**Work item:**
Copy, exactly and without additions, every line in the records below from the one holding "## Mutant 2: positions 55 and 61" through the one holding "Leucine in place of Ile55, with tryptophan", both ends included.

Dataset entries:
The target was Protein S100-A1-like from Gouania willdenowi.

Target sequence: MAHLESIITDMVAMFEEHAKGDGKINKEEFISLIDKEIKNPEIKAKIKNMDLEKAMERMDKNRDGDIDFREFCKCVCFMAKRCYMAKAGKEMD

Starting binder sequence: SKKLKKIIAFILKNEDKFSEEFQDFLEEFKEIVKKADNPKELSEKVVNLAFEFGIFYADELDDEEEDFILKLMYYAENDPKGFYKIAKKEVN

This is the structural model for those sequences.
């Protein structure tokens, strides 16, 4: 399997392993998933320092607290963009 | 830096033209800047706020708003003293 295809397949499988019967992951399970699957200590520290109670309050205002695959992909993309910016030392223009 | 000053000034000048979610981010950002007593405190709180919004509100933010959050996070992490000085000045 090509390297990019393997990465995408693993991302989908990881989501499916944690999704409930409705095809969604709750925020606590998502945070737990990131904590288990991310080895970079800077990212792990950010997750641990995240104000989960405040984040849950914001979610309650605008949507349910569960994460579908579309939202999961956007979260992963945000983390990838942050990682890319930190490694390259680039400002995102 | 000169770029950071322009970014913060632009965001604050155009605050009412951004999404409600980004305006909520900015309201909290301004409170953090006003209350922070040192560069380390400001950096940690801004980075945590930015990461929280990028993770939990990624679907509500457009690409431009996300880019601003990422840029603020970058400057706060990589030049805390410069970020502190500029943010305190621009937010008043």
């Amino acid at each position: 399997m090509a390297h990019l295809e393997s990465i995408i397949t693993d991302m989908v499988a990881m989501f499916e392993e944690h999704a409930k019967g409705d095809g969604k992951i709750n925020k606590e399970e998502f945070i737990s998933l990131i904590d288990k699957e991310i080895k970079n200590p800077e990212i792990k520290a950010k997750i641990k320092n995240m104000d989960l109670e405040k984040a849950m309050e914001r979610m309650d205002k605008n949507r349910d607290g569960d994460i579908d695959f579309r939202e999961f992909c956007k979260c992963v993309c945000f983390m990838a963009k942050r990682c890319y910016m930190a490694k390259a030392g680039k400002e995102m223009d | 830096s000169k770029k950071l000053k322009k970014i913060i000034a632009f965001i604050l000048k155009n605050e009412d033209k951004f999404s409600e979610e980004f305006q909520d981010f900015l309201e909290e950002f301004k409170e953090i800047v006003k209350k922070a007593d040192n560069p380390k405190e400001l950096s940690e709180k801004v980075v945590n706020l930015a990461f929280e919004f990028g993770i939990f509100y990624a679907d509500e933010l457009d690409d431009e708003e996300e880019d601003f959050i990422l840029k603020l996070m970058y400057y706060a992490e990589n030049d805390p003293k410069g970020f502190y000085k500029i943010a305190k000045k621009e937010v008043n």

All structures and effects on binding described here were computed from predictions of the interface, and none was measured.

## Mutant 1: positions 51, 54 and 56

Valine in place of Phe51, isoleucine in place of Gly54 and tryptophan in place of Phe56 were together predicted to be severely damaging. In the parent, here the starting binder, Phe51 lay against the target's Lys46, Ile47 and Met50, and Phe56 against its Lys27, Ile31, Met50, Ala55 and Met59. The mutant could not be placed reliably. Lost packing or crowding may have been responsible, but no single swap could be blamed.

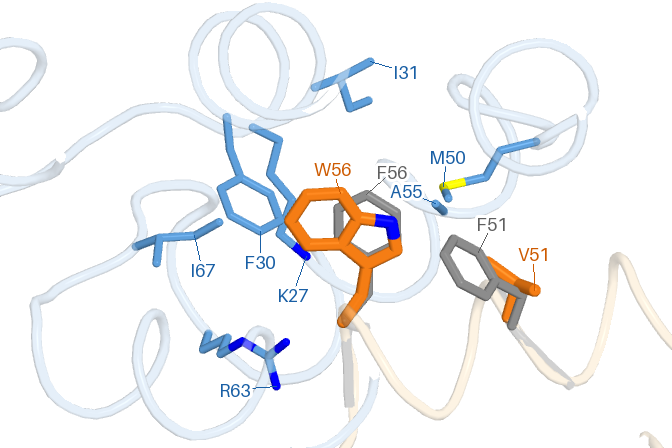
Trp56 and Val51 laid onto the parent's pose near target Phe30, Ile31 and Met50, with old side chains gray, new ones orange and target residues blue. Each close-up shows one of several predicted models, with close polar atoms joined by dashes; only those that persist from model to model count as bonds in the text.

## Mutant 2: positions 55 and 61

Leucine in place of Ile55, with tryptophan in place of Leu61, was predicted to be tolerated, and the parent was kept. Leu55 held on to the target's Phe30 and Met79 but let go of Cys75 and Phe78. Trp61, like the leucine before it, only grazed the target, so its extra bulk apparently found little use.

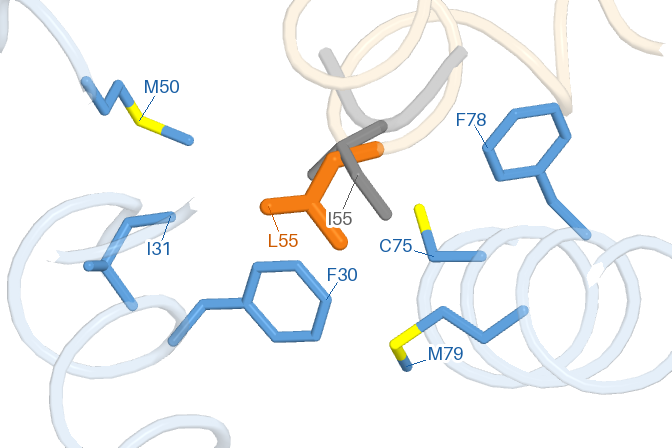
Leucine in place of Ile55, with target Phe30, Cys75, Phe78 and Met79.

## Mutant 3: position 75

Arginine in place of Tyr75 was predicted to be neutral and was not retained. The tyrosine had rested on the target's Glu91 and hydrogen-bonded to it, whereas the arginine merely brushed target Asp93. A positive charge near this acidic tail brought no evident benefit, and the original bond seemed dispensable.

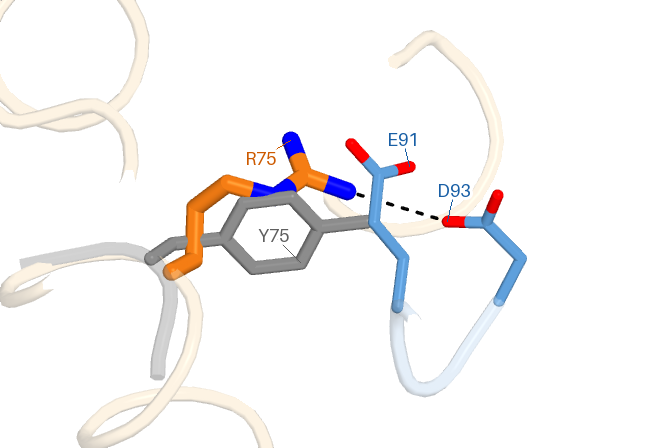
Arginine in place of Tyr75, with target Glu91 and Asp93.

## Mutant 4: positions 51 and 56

**Exercise answer:**
## Mutant 2: positions 55 and 61

Leucine in place of Ile55, with tryptophan in place of Leu61, was predicted to be tolerated, and the parent was kept. Leu55 held on to the target's Phe30 and Met79 but let go of Cys75 and Phe78. Trp61, like the leucine before it, only grazed the target, so its extra bulk apparently found little use.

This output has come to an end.